#### DATA SUPPLIED ####

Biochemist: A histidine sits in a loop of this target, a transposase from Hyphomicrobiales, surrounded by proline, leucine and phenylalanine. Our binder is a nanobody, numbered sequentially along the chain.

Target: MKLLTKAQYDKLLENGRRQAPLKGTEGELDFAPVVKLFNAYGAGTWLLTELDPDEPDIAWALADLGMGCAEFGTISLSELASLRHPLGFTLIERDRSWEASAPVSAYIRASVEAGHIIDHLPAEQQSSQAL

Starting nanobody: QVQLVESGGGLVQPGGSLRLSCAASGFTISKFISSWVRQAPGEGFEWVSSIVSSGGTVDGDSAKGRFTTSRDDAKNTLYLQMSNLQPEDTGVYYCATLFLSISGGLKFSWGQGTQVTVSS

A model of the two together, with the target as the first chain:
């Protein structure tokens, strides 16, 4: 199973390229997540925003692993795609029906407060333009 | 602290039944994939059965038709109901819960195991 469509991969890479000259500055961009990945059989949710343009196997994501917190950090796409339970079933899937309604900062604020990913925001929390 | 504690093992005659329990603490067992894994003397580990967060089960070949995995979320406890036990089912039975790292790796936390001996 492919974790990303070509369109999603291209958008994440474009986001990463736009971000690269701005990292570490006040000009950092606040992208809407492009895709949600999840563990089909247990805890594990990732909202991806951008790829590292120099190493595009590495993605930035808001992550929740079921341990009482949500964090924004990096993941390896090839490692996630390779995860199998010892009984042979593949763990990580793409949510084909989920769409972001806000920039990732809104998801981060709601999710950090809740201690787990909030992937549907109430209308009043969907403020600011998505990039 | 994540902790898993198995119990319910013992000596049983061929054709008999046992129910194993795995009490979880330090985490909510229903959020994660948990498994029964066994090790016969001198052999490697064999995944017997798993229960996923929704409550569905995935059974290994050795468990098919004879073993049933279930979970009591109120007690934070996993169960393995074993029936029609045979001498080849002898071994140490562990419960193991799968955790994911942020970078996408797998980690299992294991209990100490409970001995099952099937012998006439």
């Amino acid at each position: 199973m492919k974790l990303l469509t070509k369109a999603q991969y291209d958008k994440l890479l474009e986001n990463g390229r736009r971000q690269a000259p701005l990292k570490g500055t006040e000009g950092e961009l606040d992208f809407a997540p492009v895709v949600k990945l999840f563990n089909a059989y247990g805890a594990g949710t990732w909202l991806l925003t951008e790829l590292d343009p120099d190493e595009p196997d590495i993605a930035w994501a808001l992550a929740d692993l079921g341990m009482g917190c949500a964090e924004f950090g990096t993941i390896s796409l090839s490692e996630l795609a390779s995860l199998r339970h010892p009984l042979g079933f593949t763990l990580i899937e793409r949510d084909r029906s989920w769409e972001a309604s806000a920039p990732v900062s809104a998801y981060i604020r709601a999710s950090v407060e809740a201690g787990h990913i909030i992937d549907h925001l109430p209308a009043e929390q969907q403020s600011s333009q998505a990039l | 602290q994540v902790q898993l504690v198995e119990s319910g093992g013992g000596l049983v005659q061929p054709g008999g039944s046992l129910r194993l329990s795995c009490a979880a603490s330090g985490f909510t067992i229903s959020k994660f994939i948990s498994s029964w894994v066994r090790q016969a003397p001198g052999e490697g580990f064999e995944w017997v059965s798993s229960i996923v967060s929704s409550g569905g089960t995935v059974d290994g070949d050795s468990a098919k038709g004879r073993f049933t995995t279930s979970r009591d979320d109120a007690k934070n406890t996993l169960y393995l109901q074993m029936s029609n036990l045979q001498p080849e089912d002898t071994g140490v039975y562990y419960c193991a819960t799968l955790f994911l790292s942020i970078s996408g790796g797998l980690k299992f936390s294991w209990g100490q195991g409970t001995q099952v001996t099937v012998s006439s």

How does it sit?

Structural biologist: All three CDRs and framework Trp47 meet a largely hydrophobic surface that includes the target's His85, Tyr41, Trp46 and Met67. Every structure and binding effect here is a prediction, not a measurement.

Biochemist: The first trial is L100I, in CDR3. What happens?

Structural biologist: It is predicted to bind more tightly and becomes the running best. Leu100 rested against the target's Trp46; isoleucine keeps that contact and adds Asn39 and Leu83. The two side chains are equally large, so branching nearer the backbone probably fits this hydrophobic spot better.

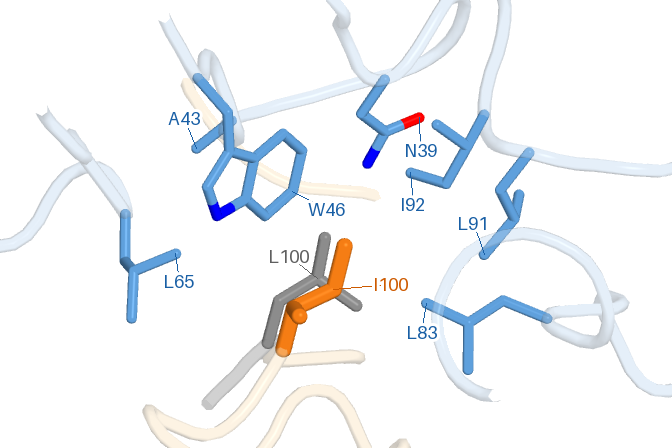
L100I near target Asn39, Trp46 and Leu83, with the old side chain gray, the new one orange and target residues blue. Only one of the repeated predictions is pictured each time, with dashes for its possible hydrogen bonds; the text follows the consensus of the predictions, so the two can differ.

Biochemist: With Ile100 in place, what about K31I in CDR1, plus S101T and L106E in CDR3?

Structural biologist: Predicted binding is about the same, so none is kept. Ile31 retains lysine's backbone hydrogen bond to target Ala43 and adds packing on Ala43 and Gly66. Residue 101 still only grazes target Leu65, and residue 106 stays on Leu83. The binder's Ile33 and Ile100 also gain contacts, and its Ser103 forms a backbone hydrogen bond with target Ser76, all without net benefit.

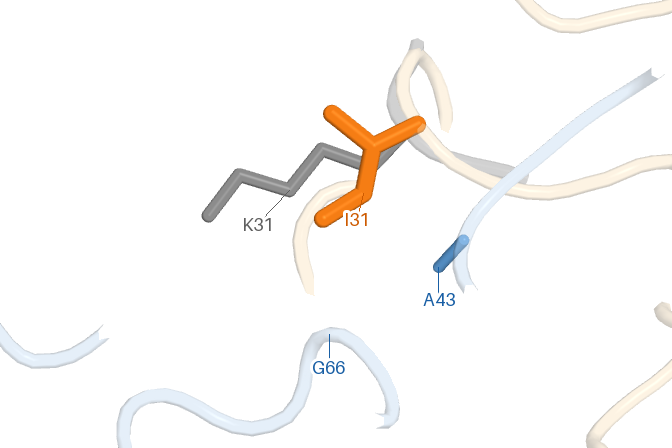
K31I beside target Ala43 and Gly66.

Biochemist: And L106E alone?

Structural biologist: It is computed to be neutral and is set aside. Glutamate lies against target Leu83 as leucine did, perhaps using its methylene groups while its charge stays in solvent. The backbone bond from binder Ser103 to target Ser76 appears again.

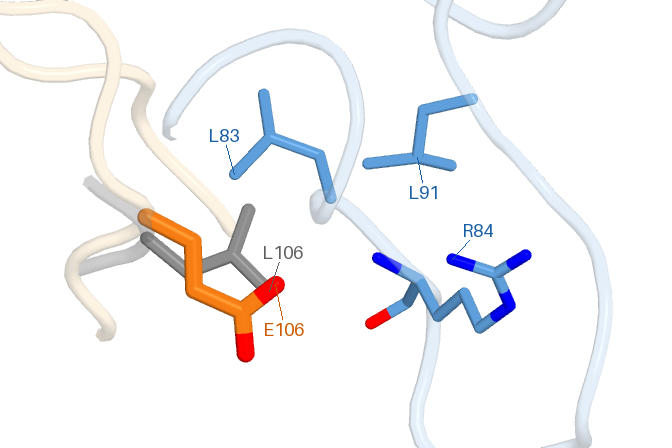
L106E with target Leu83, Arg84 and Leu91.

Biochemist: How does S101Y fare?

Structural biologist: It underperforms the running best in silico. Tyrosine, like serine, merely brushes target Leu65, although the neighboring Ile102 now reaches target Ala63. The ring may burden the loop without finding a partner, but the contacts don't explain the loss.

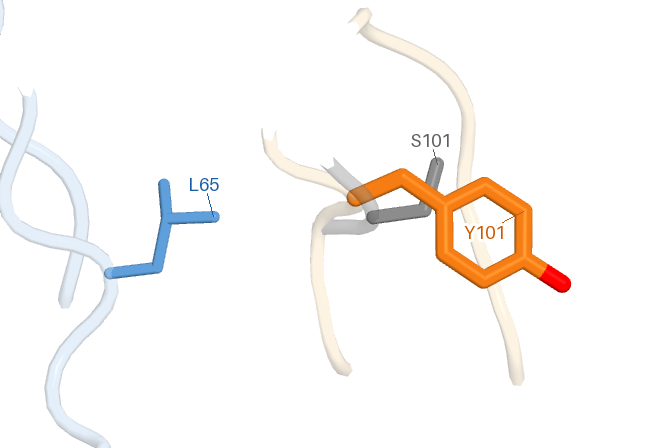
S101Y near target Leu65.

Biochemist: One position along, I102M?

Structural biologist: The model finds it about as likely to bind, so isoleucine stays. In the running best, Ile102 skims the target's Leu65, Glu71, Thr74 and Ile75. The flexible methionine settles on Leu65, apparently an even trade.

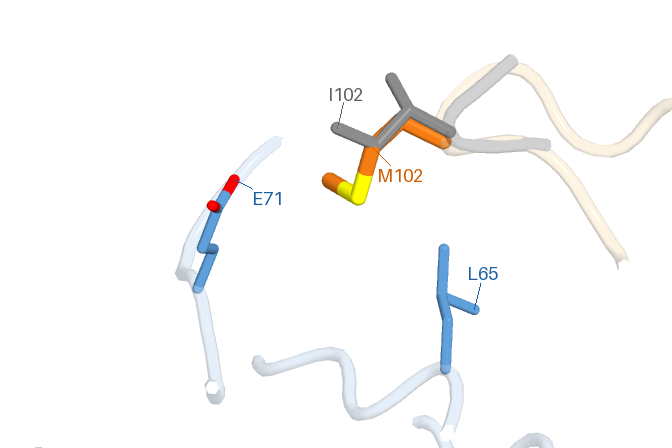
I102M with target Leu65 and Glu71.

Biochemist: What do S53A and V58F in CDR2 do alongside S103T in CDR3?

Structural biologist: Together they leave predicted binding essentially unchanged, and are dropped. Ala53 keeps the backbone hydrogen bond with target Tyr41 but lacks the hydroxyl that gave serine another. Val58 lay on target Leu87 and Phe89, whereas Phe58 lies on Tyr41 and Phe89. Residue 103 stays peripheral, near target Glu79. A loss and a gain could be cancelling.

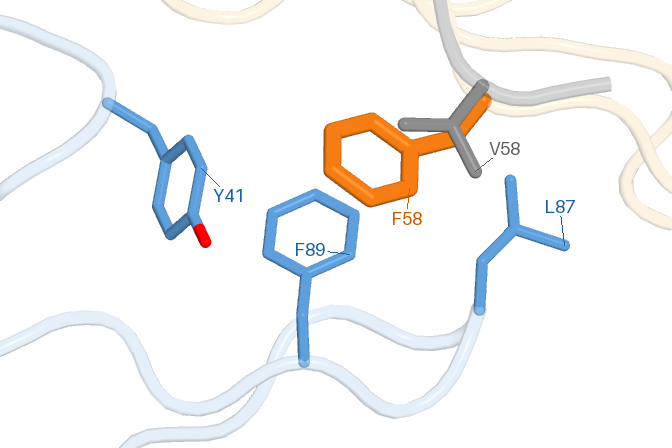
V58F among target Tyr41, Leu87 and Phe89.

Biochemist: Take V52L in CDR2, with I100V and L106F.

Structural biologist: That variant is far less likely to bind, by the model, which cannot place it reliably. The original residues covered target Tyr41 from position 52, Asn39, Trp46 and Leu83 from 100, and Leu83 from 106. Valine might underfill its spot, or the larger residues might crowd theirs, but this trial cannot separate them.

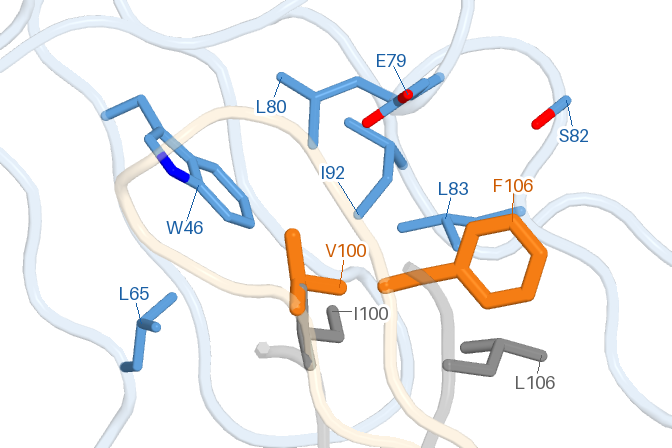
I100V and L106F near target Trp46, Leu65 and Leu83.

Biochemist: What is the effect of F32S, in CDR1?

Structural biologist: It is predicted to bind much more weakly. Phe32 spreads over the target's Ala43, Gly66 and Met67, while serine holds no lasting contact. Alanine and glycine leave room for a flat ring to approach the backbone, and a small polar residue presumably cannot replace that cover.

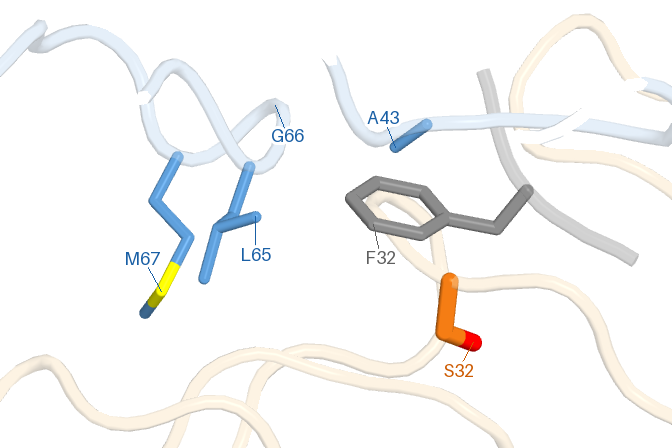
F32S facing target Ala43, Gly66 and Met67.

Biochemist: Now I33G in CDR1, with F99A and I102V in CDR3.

####

TASK DIRECTIONS —
Of the lines above, extract only those from the line with "A model of the" to the line with "structure tokens, strides", both included, exactly as written.

EXERCISE RESPONSE —
A model of the two together, with the target as the first chain:
């Protein structure tokens, strides 16, 4: 199973390229997540925003692993795609029906407060333009 | 602290039944994939059965038709109901819960195991 469509991969890479000259500055961009990945059989949710343009196997994501917190950090796409339970079933899937309604900062604020990913925001929390 | 504690093992005659329990603490067992894994003397580990967060089960070949995995979320406890036990089912039975790292790796936390001996 492919974790990303070509369109999603291209958008994440474009986001990463736009971000690269701005990292570490006040000009950092606040992208809407492009895709949600999840563990089909247990805890594990990732909202991806951008790829590292120099190493595009590495993605930035808001992550929740079921341990009482949500964090924004990096993941390896090839490692996630390779995860199998010892009984042979593949763990990580793409949510084909989920769409972001806000920039990732809104998801981060709601999710950090809740201690787990909030992937549907109430209308009043969907403020600011998505990039 | 994540902790898993198995119990319910013992000596049983061929054709008999046992129910194993795995009490979880330090985490909510229903959020994660948990498994029964066994090790016969001198052999490697064999995944017997798993229960996923929704409550569905995935059974290994050795468990098919004879073993049933279930979970009591109120007690934070996993169960393995074993029936029609045979001498080849002898071994140490562990419960193991799968955790994911942020970078996408797998980690299992294991209990100490409970001995099952099937012998006439």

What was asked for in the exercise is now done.